Good luck for what ever you decide to do. x
Hi – I have just watched Suday. Tomorrow is another day with new thoughts, hopes and dreams………just remember that there are no right answers and to do what ever is right for the both of you. Good luck on the next step of your journey whatever that may be!
My husband and I watched your story yesterday and we immediately felt your pain what is ours too.
We went through 3 IVF failed attempts.
I’ll never forget how hard is the whole process especial when you have nobody who cares your pain.
We were needed to take a break from all crazy things because it hurt too much
Finally we’ve made a decision because We don’t want to let it eat up our marriage and our health and now it seems.
we don’t go for more.
But everyone is different, so good luck your decision.

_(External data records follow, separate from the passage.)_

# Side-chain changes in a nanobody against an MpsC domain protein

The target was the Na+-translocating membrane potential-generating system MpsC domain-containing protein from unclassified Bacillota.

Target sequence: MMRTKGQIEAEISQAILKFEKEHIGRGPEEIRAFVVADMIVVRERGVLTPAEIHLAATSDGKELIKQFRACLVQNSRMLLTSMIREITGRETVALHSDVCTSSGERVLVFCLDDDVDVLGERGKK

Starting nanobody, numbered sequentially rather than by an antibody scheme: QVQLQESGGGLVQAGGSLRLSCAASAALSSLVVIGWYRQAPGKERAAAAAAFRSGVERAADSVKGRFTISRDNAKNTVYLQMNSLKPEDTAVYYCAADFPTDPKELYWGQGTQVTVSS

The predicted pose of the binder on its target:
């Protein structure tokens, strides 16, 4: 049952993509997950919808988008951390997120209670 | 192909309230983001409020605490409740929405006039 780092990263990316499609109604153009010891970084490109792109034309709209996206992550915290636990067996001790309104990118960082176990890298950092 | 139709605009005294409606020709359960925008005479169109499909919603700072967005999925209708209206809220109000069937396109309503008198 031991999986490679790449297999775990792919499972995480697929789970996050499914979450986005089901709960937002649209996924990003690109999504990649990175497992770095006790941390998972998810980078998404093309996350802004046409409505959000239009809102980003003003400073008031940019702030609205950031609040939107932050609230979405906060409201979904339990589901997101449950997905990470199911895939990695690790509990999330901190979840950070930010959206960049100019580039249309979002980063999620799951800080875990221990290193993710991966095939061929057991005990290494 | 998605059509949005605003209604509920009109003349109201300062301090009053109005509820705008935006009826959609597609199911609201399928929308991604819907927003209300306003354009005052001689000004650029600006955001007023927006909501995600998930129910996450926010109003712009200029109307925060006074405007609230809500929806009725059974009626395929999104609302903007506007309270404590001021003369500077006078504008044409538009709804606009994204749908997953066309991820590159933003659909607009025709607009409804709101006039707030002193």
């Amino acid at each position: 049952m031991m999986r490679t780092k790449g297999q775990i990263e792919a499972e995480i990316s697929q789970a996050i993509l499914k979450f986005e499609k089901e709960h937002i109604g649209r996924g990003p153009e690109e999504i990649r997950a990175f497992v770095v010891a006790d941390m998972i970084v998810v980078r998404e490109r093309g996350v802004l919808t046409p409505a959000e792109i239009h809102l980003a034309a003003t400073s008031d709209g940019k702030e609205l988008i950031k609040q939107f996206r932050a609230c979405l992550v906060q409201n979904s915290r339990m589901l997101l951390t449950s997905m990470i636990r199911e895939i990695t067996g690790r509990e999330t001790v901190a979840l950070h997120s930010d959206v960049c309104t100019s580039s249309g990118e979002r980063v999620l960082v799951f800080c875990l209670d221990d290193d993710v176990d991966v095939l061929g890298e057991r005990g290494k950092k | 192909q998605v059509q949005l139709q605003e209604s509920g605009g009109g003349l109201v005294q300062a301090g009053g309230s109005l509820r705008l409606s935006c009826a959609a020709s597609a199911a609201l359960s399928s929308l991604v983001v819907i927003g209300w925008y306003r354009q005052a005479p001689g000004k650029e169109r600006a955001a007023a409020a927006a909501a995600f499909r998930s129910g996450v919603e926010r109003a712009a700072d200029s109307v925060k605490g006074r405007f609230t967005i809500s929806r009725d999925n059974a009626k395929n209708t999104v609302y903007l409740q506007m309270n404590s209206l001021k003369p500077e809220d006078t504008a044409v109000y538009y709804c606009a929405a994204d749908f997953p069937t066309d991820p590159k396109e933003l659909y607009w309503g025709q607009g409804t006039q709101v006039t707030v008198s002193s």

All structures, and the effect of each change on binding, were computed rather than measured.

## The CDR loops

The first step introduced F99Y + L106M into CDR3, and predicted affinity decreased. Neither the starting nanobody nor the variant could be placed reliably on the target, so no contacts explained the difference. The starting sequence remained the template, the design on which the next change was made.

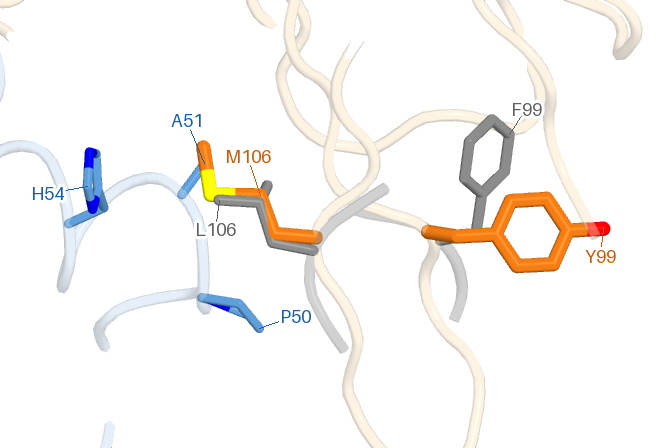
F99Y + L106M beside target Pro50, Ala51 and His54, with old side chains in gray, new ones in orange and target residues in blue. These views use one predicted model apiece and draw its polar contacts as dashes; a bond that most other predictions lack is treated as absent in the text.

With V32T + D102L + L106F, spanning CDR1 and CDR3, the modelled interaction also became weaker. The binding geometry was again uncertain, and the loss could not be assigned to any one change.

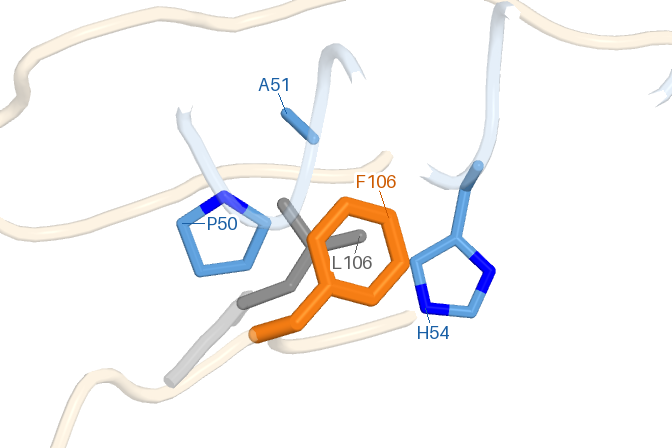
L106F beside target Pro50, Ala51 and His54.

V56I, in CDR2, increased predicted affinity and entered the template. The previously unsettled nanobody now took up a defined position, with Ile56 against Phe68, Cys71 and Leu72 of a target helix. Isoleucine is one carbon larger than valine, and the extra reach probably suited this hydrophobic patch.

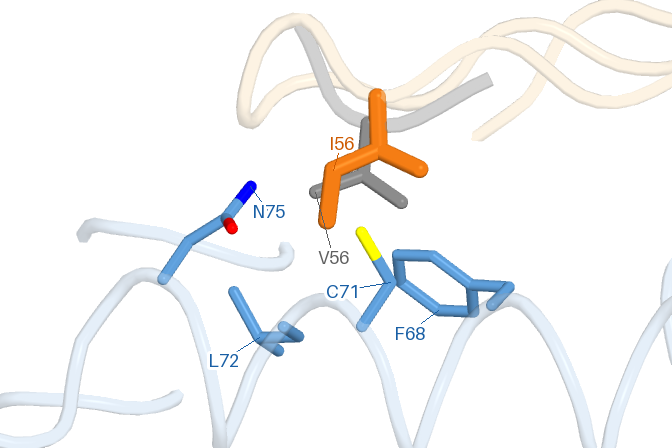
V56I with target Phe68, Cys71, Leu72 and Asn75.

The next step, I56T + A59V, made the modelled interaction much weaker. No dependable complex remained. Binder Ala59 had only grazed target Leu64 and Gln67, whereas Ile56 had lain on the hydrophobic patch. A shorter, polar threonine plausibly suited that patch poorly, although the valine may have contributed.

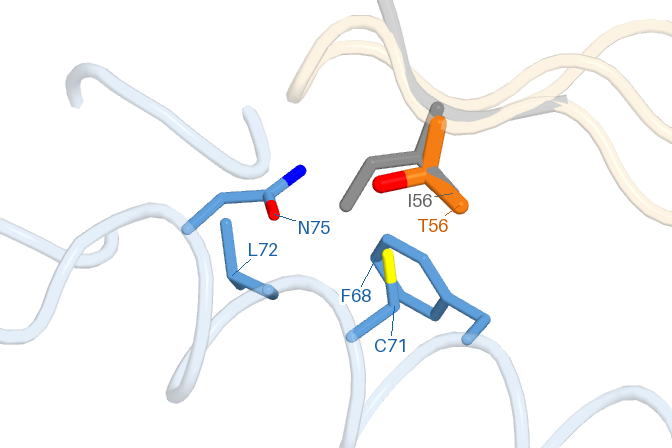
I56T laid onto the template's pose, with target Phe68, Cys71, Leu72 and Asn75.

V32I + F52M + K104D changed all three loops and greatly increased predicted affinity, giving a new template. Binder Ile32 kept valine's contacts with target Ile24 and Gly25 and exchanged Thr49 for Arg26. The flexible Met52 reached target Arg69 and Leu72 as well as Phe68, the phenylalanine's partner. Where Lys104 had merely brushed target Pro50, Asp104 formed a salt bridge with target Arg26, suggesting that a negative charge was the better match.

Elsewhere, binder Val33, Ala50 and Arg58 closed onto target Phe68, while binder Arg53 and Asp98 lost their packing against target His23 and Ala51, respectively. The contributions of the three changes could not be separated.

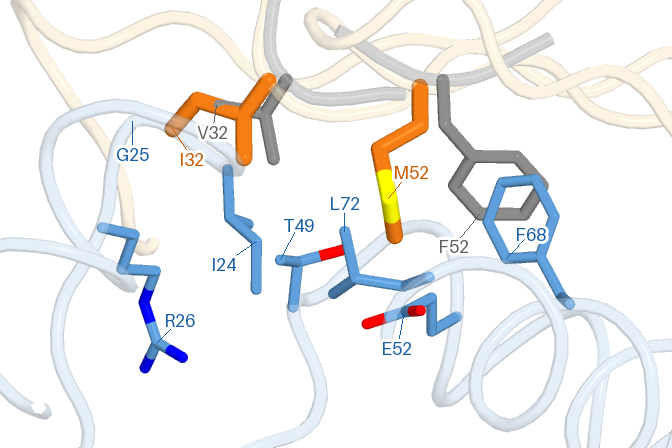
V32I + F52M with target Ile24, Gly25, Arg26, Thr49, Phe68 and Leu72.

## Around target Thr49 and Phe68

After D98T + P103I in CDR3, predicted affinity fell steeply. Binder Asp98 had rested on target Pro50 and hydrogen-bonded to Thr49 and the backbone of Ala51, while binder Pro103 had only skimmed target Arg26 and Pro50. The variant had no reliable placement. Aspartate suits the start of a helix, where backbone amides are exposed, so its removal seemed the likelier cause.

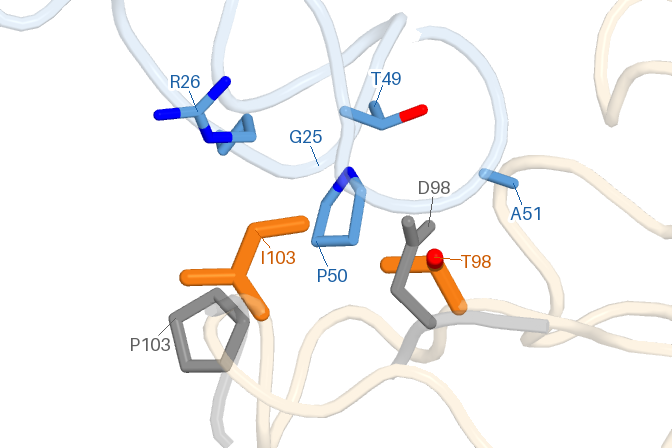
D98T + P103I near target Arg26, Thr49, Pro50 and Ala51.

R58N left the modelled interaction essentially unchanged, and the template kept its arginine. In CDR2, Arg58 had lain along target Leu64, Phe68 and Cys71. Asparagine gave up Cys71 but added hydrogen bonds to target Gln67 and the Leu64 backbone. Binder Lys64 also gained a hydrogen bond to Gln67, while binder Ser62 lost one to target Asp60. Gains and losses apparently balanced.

By the way I believe that a miracle could happen any time.
Hi JayJay
I watched you on Sunday,You are so brave to do the injections yourself.We went through IVF and I couldn’t do the injections myself so my husband had to do it for me. We had one go at IVF with a failed attempt. I think you should give IVF a break for now and try other options.Have a go at HSG which is Lipadol or Dye flashing thru you tubes. You have to have it done between 8-10th Day after your period starts.Dr Neil Johnstone does this and it is heaps cheaper than IVF, Maybe $350-$450.Depends Wellington or Auckland.Get Dom on the Elevit for men and you on the women one. Then try naturally,you never know it may be all you need.Give it a go, you have nothing to loose. It worked for me and now we have 2 lovely boys.All the best for your future what ever you do.
Shaz
I admire you and Dom so much for putting your amazing story out there. You guys had me bawling while watching your doco last night, it must have been heartbreaking. You’re one tough lady Jay Jay …. I don’t think I would be so brave that’s for sure.

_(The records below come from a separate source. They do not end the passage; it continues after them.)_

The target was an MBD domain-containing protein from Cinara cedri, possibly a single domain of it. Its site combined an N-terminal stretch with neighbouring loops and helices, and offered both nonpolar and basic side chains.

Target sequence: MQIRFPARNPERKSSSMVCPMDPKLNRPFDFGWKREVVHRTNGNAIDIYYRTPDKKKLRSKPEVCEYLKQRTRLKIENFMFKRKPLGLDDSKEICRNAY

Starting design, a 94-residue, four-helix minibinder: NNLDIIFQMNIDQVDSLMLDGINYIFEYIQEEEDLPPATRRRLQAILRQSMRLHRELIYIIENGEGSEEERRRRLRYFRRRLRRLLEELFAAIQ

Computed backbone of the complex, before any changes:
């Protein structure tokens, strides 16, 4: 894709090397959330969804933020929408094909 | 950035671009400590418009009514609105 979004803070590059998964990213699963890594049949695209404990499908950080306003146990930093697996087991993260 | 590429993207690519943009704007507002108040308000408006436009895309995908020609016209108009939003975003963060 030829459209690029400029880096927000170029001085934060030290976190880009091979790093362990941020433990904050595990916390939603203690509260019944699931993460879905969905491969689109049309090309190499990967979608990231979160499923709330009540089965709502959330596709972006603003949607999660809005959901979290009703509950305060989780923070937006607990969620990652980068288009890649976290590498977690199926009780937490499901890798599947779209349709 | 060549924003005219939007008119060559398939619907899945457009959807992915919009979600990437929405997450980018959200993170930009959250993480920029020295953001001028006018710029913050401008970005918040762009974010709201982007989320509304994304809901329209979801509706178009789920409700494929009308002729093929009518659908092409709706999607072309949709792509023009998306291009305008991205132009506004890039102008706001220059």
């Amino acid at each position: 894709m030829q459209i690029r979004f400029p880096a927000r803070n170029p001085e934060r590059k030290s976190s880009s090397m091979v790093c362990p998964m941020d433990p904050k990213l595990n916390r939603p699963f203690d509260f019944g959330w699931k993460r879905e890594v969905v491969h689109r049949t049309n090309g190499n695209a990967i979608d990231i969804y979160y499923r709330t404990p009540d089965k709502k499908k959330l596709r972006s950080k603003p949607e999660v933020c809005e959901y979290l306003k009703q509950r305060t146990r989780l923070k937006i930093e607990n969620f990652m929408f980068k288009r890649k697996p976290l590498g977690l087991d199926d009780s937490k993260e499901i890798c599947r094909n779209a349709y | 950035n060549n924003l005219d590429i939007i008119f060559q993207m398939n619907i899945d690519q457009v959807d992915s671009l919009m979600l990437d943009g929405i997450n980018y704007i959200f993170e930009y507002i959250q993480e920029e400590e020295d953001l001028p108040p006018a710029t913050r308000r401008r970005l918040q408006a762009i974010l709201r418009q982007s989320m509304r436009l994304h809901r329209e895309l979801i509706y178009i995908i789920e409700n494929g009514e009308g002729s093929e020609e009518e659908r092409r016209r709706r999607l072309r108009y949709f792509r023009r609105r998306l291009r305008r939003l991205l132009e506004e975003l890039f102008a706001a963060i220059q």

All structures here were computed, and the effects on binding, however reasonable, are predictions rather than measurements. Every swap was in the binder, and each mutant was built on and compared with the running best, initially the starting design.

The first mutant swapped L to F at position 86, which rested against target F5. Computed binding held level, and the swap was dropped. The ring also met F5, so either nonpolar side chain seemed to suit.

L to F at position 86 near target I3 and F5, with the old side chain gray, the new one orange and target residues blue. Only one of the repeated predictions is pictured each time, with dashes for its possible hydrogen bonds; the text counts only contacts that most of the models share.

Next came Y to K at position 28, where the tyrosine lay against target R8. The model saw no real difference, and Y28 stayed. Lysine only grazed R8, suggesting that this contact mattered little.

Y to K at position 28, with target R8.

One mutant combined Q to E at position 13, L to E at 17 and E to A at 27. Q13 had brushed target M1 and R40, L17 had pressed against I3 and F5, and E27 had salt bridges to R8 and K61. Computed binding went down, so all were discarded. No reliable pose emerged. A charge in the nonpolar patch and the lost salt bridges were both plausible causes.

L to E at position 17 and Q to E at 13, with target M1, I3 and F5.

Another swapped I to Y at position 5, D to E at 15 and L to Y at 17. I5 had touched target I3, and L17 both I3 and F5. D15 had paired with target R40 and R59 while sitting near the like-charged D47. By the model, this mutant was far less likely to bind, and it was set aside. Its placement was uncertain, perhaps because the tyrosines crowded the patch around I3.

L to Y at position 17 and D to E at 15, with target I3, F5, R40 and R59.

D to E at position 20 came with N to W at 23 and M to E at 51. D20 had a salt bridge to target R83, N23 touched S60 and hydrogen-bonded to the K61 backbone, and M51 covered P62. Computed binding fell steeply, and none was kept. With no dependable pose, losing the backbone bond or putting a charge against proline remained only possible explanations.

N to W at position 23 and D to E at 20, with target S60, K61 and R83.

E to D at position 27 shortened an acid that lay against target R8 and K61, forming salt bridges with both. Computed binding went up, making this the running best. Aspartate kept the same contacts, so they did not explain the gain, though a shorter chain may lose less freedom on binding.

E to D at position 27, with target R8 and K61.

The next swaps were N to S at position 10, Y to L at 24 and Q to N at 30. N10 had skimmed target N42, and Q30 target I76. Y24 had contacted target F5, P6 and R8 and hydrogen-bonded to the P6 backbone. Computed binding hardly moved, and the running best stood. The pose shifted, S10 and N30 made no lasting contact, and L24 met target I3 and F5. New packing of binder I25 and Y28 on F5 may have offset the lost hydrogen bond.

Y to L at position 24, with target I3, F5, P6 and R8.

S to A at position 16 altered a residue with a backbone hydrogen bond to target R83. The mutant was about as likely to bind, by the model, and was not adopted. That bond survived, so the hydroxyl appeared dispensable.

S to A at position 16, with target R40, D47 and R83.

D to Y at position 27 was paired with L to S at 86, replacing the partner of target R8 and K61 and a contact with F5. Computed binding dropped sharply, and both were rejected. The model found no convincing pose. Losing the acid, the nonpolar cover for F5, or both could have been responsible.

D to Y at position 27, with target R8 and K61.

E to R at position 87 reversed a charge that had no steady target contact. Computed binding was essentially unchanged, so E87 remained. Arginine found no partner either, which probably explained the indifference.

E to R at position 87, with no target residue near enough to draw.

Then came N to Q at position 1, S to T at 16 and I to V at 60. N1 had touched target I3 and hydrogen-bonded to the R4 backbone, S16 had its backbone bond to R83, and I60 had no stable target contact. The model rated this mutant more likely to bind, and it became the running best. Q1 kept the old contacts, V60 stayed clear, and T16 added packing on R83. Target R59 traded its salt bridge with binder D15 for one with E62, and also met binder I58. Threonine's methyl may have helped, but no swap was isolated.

Wishing you all the very best for your future decisions, whatever they may be.
Hi Jay Jay & Dom
Myself and my partner watched Sunday last night and I have to say that you are both such an inspiration and very brave for sharing your story.
We had been trying for a wee while and nothing was happening for us, and my GP didn’t appear to be terribly proactive. So, I changed my GP, who referred me to a specialist and it was found that I have recurring cysts on my ovaries – which were unfortunately diagnosed as endometriosis. I have had 2 laproscopic surgeries so far to remove the cysts, but they keep growing back. The specialists have said that there isn’t much that we can do at this stage, but keep trying and we are booked to start our first IVF cycle in July 2011. I have to say that I don’t know how I will handle it, but watching you both last night has given me a renewed sense of determination.
It is such a hard thing to come to terms with, especially when you so desperately want a child and you see so many friends/family having babies and with little ones around them. There seem to be lots of tears for me lately and feelings of loneliness but watching you both on the show last night has given me an extra boost, and we’ve just got to try and keep positive.
So, thank you so much for sharing your story. You truly are an amazing couple and I wish you both all the luck in the world whichever path you may choose to take x
Hi JayJay and Dom,
I watched you both on Sunday last night and as myself and my husband know how hard it is to go through IVF, I think you are both an amazing couple, don’t give up! We have an amazing 2 1/2 year old boy thanks to my fabulous friend who was a surrogate for us. We feel so lucky to have had the opportunity to be parents. It will happen for you – I just know it!!